About 85% of our problems that we experience in life involve others. So, our abilities to listen mindfully to what others say will solve majority of our problems. The following tips will help an individual to improve the listening skills—
- Look attentively at the speaker in the face. This will communicate that you are interested in what the speaker is saying.
- Listen without interrupting the speaker. Interrupting the person is a sign that you are not interested.
- If necessary, speak only after the other person has finished speaking. Pause before replying to the speaker. This will give you a few moments for the words of the speaker to sink in. Simultaneously, this will also allow you to think about what you are going to say.
- By repeating back what the speaker has just said in your own words, you can give the impression that you clearly understand them. This will boost up the confidence of the speaker.

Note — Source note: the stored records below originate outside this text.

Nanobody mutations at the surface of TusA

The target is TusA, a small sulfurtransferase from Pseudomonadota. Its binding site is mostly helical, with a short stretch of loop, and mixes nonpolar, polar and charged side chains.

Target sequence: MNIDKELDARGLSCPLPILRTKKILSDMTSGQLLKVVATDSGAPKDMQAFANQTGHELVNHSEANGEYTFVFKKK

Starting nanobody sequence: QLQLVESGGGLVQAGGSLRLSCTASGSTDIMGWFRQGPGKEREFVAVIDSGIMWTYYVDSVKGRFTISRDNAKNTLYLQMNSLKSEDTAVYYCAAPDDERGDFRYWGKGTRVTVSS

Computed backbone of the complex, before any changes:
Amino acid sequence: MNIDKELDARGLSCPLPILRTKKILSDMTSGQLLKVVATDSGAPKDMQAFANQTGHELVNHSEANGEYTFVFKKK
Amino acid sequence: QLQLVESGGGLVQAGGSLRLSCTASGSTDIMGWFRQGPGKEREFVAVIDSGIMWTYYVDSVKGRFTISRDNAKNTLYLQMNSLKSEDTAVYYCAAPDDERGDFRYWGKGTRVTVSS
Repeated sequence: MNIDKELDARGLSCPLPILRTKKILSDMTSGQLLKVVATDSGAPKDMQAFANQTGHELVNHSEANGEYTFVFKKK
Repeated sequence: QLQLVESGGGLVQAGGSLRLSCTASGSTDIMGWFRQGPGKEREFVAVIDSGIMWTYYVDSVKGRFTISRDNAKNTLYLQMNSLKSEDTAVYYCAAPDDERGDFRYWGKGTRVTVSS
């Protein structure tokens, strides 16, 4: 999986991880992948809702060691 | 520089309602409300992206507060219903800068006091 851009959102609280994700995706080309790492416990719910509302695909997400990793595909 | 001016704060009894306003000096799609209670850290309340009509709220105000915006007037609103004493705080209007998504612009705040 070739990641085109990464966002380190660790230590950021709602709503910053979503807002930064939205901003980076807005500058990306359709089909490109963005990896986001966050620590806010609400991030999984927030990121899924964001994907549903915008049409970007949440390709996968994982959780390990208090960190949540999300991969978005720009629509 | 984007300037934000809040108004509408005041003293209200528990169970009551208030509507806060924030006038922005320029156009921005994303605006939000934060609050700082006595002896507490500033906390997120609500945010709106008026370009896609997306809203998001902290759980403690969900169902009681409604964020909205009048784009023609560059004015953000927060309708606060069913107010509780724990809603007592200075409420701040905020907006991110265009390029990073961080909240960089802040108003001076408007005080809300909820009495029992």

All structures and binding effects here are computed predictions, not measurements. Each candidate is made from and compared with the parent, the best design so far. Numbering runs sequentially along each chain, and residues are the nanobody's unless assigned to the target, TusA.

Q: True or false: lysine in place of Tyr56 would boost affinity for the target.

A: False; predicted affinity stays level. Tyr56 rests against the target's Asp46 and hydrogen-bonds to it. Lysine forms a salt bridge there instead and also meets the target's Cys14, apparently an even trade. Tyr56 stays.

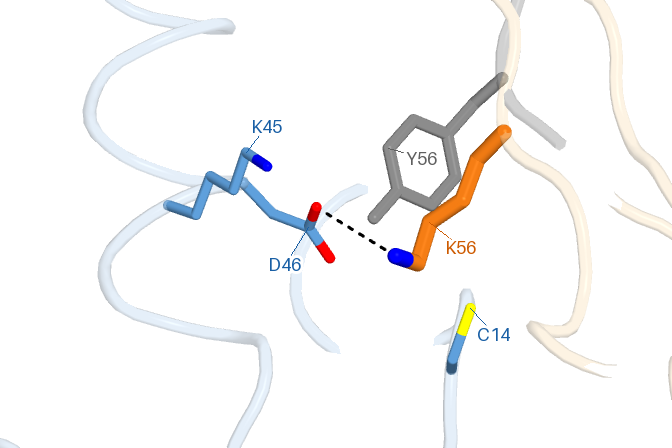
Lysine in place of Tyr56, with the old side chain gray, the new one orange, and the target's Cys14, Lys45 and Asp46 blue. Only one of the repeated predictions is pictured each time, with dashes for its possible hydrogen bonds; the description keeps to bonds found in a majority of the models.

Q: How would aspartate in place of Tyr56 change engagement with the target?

- Ask questions for clarification after the speaker has finished. If you want more information for something, ask open-ended questions. If you want to get definite answers, ask closed-ended questions.
- Don’t argue even if you have different points of view. Arguing is one of the quickest ways to make someone to dislike you.
- Listen to the content and ask questions to gain clues as to where the interests lie.
- Reflective, empathetic or active listening is a skill that involves listening to the words of the speaker in addition to the things they don’t say. You will grasp the full content of the message without being distracted by emotionally laden words. This will allow effective communication.
“The most basic and powerful way to connect to another person is to listen. Just listen. Perhaps the most important thing we ever give each other is our attention.”